The authors combed the wreckage of the U.S. economy for their evidence of sabotage, and now are revealing a billionaire financial complex spanning several presidential administrations that set out in conscious conspiracy to kill individual initiative in their wealth grab.
They also are warning that the economic turmoil isn't finished. In their last book they accurately predicted the 2008 financial collapse – to within one month and 100 points on the Dow. Their new forecast includes a Washington-Wall Street conspiracy, an eco-terrorist link to the BP oil catastrophe, and Goldman Sachs.
(Story continues below)
"Killing Wealth, Freeing Wealth" reports that Americans need not depend on the government they support to protect them, either.
"(Obama) chose 'house upon stone' as his vision, and he told a nation that it wouldn't be easy rebuilding that house since we had 'lost trust and confidence' after years of Republican misrule," the book reports. "He's right.
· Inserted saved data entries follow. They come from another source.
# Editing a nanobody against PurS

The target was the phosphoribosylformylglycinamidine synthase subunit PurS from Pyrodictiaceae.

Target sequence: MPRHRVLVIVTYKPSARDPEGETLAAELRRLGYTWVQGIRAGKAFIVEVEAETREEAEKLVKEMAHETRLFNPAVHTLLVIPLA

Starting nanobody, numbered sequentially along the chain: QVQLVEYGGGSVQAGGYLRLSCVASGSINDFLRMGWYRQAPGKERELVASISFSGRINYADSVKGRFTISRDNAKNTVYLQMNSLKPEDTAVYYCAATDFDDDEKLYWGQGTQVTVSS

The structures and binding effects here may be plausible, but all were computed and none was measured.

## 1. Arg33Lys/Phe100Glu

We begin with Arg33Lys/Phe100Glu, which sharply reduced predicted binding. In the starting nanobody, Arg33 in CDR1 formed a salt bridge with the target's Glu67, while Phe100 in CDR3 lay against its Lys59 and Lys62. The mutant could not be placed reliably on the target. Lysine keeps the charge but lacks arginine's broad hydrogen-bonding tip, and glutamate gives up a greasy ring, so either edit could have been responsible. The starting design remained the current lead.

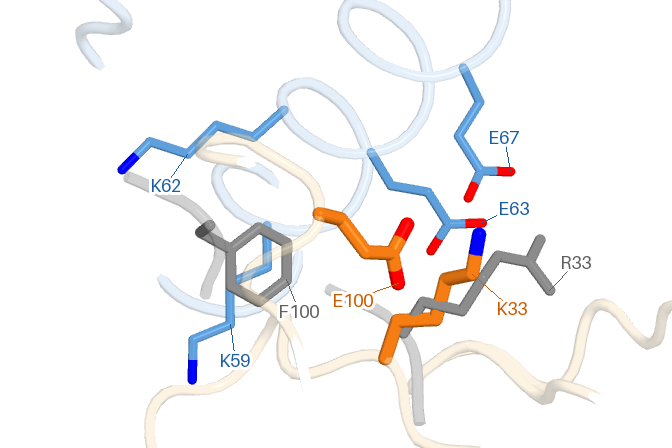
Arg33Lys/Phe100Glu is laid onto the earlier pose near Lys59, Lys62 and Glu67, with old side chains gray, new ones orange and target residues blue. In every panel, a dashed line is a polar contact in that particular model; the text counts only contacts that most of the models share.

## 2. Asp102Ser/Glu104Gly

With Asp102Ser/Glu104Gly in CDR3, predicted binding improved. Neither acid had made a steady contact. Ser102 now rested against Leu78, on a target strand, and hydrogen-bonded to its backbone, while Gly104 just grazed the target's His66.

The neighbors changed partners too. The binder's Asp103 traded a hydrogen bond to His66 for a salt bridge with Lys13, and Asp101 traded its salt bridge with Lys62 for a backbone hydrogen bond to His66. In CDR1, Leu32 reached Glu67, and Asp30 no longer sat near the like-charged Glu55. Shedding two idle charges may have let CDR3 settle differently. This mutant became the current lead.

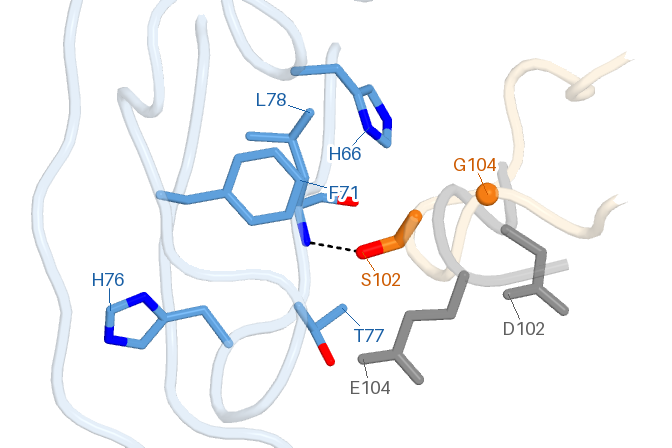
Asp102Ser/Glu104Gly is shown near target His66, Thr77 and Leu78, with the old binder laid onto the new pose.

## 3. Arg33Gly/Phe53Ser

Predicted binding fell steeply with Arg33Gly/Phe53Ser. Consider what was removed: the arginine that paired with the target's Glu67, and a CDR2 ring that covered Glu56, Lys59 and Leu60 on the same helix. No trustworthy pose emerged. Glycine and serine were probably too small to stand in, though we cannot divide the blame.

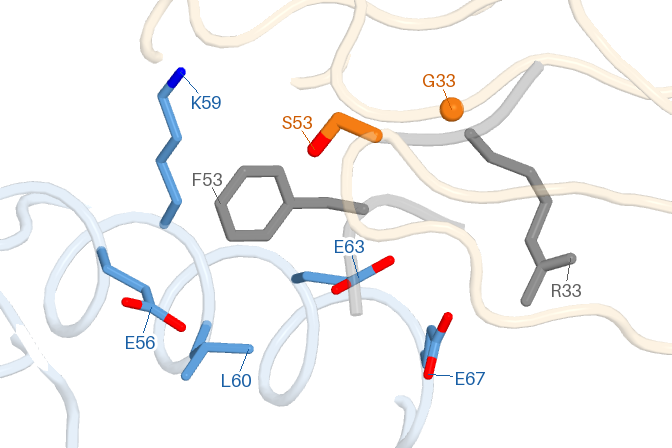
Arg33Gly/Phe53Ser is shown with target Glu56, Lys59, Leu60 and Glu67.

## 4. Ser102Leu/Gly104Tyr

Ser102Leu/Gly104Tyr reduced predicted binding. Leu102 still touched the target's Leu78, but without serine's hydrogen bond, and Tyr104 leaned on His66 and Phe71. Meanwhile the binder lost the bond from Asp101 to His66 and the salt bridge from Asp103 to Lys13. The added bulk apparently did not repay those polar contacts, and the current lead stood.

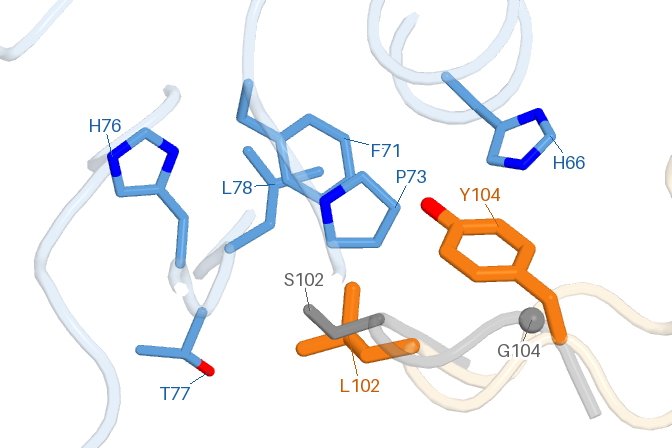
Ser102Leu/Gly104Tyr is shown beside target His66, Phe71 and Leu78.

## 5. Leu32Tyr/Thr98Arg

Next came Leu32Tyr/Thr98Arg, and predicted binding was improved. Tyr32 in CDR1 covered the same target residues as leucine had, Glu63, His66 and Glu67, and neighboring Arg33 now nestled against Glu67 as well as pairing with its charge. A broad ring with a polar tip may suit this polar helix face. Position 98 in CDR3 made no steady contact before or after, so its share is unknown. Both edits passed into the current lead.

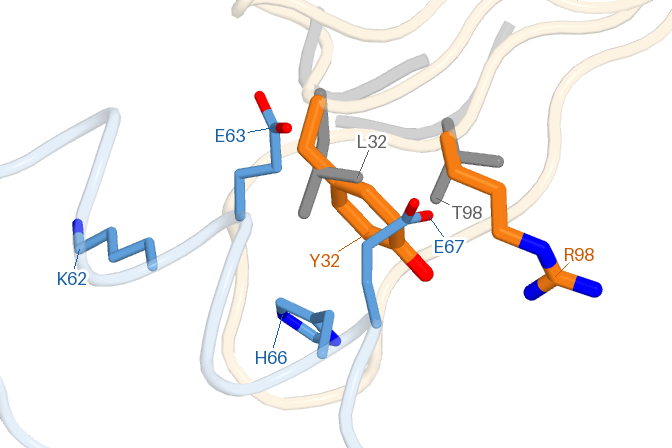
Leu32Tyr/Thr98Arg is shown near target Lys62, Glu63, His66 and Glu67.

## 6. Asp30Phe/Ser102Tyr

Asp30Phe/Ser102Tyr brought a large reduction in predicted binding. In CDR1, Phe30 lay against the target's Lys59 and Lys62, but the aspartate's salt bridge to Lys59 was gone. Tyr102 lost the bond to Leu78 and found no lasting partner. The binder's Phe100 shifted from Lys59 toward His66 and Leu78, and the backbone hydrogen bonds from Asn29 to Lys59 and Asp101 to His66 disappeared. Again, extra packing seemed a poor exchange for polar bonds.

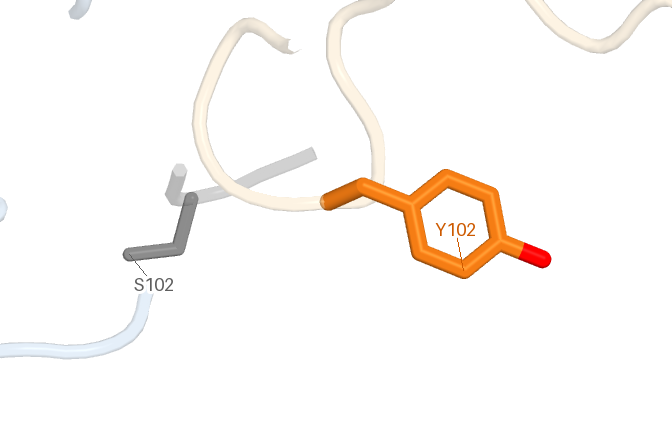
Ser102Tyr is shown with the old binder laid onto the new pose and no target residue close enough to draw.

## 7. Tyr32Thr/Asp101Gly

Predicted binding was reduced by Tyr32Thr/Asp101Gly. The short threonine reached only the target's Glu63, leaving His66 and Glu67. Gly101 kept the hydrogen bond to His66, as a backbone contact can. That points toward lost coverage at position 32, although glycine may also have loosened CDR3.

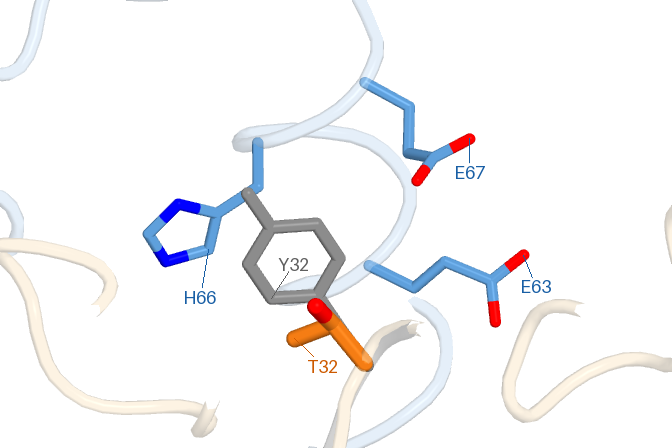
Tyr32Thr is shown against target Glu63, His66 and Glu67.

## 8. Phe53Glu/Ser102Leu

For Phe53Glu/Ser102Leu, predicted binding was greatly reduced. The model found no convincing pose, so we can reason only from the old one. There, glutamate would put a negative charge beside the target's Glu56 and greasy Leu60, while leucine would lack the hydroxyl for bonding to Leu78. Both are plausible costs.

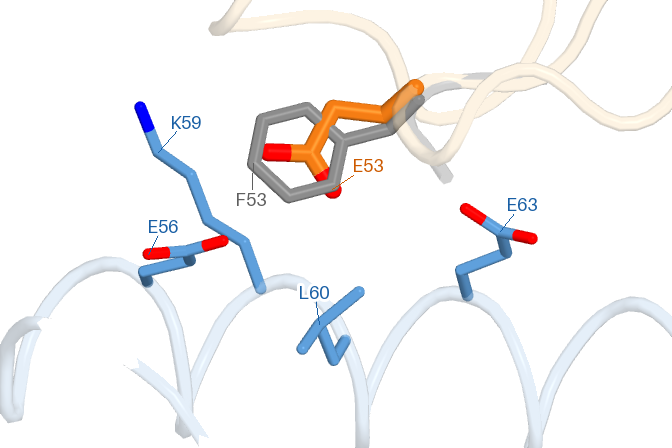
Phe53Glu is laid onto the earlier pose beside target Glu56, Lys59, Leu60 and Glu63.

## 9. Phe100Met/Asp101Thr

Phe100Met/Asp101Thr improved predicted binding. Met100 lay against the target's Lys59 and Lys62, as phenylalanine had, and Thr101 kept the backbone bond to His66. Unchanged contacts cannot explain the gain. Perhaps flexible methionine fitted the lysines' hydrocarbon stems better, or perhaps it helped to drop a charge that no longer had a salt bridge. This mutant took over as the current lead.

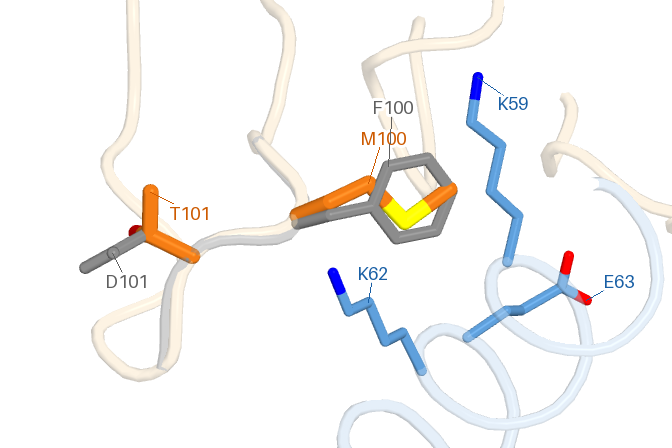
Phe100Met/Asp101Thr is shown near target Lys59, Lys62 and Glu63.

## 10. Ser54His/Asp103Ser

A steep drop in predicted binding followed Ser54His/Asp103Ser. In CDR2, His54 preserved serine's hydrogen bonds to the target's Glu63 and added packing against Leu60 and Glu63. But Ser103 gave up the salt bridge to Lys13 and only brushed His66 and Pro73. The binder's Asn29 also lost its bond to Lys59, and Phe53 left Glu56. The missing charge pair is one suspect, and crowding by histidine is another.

It won't be easy … On the very same day Timothy Geithner announced his anti-lobbyist rules he hired goldman Sachs lobbyist Mark Patterson as his chief of staff."
The authors have followed the money back to secret meetings in Silicon Valley in 2005 where these "Killionaires" conspired to create a colossal and entirely artificial market in carbon credits with the design of bilking investors of hundreds of billions of dollars when the right environmental catastrophe "could be engineered."
They went back even further, revealing from the 1960s the originas of today's political and economic problems.
And they offer suggestions, a "claw-back" strategy entrepreneurs and investors can use to face the coming years, which is expected to include more turbulence because of the continuing policy of – literally – creating money out of ink and paper.
Brown studied economics at the University of Washington under famed economist Paul Heyne, and forged his political experience working for President Reagan and Sen. Bob Dole. Now president of the Western Center for Journalism, he has authored "Obama Unmasked: Did Slick Hollywood Handlers Create the Perfect Candidate?" "Say the Right Thing," "Prince Albert: The Life and Lies of Al Gore," and "Slick Willie: Why America Cannot Trust Bill Clinton."
Troxler wrote not just speeches for Reagan but also books, "Obama Unmasked," "Hillary the Movie," "On Native Soil: The Documentary of the 9/11 Commission Report," "FahrenHYPE 9/11: Unraveling the Truth About Fahrenheit 9/11 and Michael Moore," and "Along Wit's Trail: The Humor & Wisdom of Ronald Reagan."